What you need to do:
Please find the lines in the following records that hold "starting", and copy them.

Collected data
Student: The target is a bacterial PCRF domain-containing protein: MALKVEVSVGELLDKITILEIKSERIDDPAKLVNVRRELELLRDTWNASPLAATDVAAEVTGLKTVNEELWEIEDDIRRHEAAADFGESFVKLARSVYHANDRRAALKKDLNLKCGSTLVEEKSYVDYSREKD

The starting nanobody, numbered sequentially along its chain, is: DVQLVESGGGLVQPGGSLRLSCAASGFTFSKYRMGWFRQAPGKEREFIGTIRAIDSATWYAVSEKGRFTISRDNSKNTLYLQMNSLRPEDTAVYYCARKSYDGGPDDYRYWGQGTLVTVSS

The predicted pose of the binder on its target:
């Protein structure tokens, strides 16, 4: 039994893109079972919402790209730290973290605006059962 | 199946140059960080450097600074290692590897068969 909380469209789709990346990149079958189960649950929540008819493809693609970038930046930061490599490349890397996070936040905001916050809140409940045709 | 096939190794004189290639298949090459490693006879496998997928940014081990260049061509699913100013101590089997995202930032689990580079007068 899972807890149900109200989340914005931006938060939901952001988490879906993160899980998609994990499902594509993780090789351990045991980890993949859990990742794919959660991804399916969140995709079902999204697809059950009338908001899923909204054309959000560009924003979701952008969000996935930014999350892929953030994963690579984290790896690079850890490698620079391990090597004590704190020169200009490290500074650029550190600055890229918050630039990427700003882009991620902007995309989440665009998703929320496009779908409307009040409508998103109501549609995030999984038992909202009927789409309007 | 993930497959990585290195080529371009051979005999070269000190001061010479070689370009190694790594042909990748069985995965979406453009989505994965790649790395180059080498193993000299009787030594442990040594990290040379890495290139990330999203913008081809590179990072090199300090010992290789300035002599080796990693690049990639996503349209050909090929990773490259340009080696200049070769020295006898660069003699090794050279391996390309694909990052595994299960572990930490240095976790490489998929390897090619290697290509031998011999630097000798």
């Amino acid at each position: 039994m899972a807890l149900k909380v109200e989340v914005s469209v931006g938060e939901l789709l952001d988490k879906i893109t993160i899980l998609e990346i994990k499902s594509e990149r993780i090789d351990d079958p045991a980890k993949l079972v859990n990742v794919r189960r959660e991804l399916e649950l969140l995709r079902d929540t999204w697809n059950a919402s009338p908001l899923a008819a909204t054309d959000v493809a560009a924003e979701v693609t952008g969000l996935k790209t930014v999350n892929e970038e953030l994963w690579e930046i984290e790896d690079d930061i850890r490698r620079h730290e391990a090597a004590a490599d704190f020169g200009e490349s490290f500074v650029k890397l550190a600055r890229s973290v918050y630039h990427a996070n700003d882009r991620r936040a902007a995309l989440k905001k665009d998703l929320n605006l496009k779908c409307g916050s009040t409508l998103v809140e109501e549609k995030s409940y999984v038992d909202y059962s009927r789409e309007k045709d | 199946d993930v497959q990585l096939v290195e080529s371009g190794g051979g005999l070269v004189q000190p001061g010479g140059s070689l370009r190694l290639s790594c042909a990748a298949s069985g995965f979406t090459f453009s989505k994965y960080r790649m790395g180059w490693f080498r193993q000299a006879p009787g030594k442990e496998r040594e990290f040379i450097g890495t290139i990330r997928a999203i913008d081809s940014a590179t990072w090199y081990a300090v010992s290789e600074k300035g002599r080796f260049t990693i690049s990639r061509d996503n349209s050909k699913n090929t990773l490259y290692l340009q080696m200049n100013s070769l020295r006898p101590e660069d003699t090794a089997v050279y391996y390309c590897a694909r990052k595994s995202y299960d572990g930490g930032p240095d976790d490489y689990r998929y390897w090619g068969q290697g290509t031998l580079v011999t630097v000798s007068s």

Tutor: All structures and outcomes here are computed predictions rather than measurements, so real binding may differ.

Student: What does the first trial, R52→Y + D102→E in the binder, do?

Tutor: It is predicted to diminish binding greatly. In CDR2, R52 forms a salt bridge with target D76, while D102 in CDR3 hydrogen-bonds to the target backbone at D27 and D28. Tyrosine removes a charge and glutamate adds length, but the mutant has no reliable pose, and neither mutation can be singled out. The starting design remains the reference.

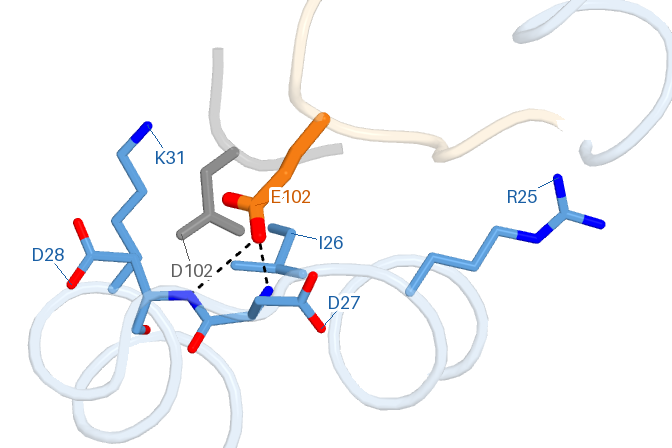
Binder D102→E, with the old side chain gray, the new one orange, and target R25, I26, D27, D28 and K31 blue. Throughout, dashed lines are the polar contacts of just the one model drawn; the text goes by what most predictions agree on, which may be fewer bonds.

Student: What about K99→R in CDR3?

Result:
The starting nanobody, numbered sequentially along its chain, is: DVQLVESGGGLVQPGGSLRLSCAASGFTFSKYRMGWFRQAPGKEREFIGTIRAIDSATWYAVSEKGRFTISRDNSKNTLYLQMNSLRPEDTAVYYCARKSYDGGPDDYRYWGQGTLVTVSS
Tutor: It is predicted to diminish binding greatly. In CDR2, R52 forms a salt bridge with target D76, while D102 in CDR3 hydrogen-bonds to the target backbone at D27 and D28. Tyrosine removes a charge and glutamate adds length, but the mutant has no reliable pose, and neither mutation can be singled out. The starting design remains the reference.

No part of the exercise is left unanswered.